Ernst, Fink ve Toramanlı bir orta saha Manchester United deplasmanında sahaya sürebileceğin bir orta sahadır. Orada bu dizilim kabul edilebilir belki fakat kendi sahanda oynayacağın ve mutlak galibiyete, hatta 1 gol yediğin takdirde 3 gollü bir galibiyete ihtiyacın olduğu bir karşılaşmada, böyle bir orta sahayı bana hiçbir teknik adam, spor yazarı ya da futbol sever kabul ettiremez. Bunun izahatı yoktur. Bunu neden yaptığınızı açıklamaya çalışmanız bile komik olur. Fakat en komiği herhalde acil gole ihtiyacın varken Fink’i çıkartıp, Uğur İnceman’ı oyuna sokmaktır. Dün akşamdan en çok kafama takılan şey bu oldu. Fink yorulmuş olabilir, değiştirilmeyi istemiş olabilir fakat neden Uğur İnceman Fink’in yerine oyuna girer? Bir türlü anlamlandıramıyorum kafamda.
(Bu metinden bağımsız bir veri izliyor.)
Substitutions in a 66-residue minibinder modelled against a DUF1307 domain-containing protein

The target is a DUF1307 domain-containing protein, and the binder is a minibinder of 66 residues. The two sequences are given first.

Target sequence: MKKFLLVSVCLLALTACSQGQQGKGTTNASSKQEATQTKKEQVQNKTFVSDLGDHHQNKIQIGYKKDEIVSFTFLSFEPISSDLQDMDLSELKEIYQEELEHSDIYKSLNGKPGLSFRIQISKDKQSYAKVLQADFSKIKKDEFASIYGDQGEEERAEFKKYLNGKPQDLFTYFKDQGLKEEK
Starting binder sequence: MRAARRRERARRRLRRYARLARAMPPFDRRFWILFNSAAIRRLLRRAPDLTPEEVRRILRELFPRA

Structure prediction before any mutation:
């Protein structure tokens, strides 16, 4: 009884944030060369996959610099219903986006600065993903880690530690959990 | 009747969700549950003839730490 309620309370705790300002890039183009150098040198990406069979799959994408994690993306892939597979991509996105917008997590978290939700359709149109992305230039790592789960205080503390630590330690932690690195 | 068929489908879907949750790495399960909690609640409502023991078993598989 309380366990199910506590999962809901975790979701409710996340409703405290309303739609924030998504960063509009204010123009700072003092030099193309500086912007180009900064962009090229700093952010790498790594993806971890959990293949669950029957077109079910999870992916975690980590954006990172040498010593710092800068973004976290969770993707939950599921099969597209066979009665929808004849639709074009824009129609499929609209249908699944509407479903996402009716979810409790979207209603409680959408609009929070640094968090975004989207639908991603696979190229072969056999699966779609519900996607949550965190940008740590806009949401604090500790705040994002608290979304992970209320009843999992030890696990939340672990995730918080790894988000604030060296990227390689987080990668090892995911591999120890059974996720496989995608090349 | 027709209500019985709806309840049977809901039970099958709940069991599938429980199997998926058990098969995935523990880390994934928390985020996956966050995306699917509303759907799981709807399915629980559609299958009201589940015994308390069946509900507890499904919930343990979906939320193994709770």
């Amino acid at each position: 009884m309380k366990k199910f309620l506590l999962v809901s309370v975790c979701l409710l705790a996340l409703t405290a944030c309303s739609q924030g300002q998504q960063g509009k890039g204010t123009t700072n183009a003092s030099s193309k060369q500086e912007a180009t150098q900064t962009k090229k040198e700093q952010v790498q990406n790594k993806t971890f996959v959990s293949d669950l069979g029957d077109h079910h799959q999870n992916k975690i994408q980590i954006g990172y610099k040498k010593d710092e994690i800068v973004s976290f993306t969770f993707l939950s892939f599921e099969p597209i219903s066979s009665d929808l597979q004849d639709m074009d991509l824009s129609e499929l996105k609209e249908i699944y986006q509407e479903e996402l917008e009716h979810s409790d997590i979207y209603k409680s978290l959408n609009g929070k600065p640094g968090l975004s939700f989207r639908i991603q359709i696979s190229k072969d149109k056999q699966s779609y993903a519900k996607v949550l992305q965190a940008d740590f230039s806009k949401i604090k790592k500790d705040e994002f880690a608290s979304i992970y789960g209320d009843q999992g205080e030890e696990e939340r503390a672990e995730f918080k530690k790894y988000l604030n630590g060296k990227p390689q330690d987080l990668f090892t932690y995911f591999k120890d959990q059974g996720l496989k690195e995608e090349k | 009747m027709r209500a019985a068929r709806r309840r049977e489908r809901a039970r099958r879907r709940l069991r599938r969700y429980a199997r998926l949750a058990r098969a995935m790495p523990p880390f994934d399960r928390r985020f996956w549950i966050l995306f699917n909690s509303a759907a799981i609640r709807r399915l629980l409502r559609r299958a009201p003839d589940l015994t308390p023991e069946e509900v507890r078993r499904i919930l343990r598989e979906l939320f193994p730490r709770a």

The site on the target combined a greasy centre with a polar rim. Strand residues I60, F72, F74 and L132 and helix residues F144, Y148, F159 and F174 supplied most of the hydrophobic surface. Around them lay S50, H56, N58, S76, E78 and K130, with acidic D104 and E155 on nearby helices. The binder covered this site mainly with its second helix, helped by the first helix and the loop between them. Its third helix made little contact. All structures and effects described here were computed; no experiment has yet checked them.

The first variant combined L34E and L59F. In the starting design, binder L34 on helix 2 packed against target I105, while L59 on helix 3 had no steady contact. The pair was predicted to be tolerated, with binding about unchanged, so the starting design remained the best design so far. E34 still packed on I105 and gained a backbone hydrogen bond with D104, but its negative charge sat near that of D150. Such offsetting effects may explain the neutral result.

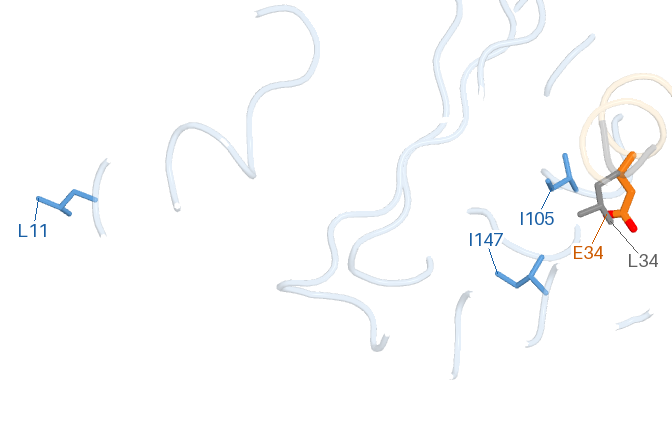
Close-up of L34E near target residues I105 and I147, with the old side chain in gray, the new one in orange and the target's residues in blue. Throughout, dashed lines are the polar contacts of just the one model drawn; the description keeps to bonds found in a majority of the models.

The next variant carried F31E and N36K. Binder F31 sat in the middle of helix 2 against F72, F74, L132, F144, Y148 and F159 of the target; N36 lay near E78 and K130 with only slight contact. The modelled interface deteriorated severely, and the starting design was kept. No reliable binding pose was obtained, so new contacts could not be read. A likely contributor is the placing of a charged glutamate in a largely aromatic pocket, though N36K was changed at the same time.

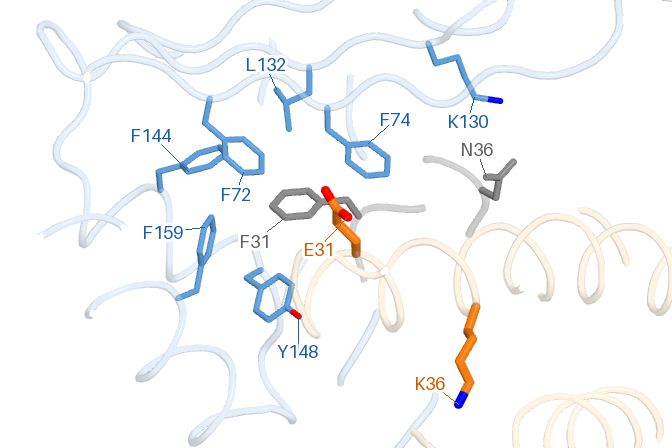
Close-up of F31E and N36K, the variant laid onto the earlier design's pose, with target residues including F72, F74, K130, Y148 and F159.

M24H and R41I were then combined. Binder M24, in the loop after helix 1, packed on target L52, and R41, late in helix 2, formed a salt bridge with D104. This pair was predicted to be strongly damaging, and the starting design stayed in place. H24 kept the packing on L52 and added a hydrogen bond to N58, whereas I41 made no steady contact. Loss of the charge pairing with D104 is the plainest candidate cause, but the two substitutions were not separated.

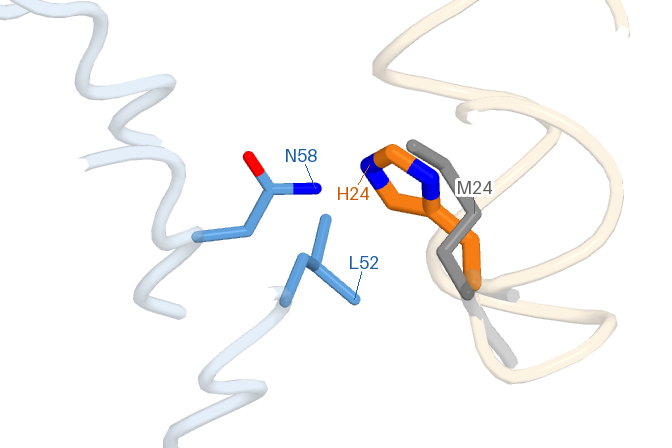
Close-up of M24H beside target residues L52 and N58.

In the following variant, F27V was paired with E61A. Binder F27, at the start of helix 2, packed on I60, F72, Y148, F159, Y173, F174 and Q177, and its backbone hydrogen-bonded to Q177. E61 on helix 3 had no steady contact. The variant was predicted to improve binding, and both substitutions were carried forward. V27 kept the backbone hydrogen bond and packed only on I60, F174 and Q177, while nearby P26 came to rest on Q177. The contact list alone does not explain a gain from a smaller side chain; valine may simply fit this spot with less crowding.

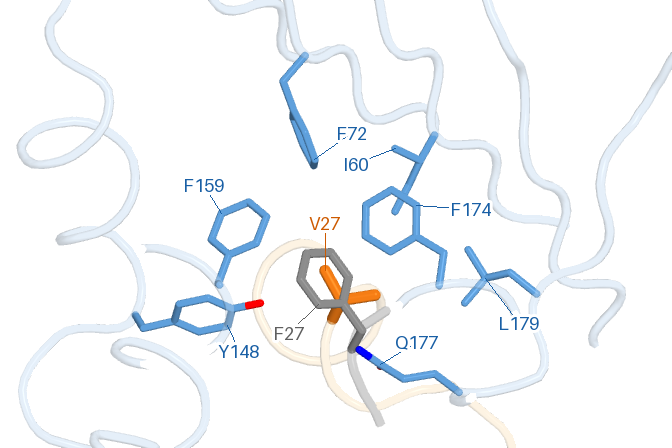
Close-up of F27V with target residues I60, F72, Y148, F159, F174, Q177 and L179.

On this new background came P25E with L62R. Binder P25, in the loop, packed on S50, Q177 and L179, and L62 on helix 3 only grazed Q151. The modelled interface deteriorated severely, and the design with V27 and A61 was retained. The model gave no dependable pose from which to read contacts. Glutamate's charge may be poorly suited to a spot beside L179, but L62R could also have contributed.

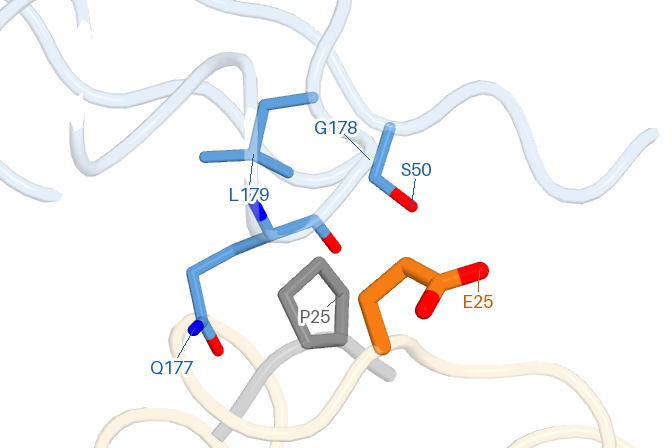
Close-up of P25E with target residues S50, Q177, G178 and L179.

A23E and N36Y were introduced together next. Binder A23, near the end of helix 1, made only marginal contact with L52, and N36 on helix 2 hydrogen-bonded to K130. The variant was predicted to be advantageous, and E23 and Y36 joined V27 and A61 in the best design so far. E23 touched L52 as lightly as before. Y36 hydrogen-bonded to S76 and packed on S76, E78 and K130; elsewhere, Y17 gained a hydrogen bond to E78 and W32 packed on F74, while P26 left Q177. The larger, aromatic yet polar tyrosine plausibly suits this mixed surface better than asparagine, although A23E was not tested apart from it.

Mustafa Denizliye bir soru sorma hakkım olsaydı bu maç ile ilgili, kesinlikle bunu sorardım. “Hocam, Fink’i çıkartıp Uğur İnceman’ı oyuna alırken, bu yaptığınız değişiklik ile oyunun hangi yönünü değiştirmek istediniz? Oyuna ne katmaya çalıştınız? Ya da oyunda hangi aksayan yanı kapatmak istediniz?” Soruyu sorardım ve cevabını beklemeden basın toplantısını terk ederdim. Zira bu soruya verilecek her cevap kronik Beşiktaş kanserimi arttırırdı sadece.

Mustafa Denizli için daha söylenecek bir çok şey var bu maçla ilgili. Mesela ilk 11 içerisinde topu ileriye taşıyacak yetenekli bir ayağın neden yoktu? Gerçi yedek kulübende oturttuğun yetenekli diye alınan ayakların da yeteneklerini biliyoruz ama bir Tabata sana Toraman’ın orta sahada yapığı katkıdan daha fazlasını yapmaz mıydı? Denizli’nin yanlışları vardı evet. Fakat oynayan futbolcularda hiç mi suç yok? Ernst’ten başka performansı iyiydi diyebileceğim bir beyaz formalı adam daha yoktu dün akşam sahada.

Protestolardan olumsuz etkileniyoruz diyen futbolcuların bu maçlık taraftar mazereti de olamaz. Çünkü sürekli destek veren bir taraftar vardı dün akşam. Hatta “UEFA’ya az kaldı saldır Beşiktaş” diye bağıran taraftar bile, 0–1 ’den sonra futbolcular yine etkilenmesin diye “UEFA’yı siktir et saldır Beşiktaş” diye bağırmaya başladı. İstekleri artık UEFA’dan devam etmek bile değildi. Sadece takım oynasın, galip gelelim, en azından beraberlik alalım ve kendi sahasında hiç puan kazanamamış bir takım olarak veda etmeyelimin derdindeydiler. Takım beraberliği yakaladığında biraz umutlandılar ama yenilen 2. gol ile birlikte yüreklerindeki umutlarıyla beraber İnönü’nün tribünlerini terk ettiler. Ben dahil.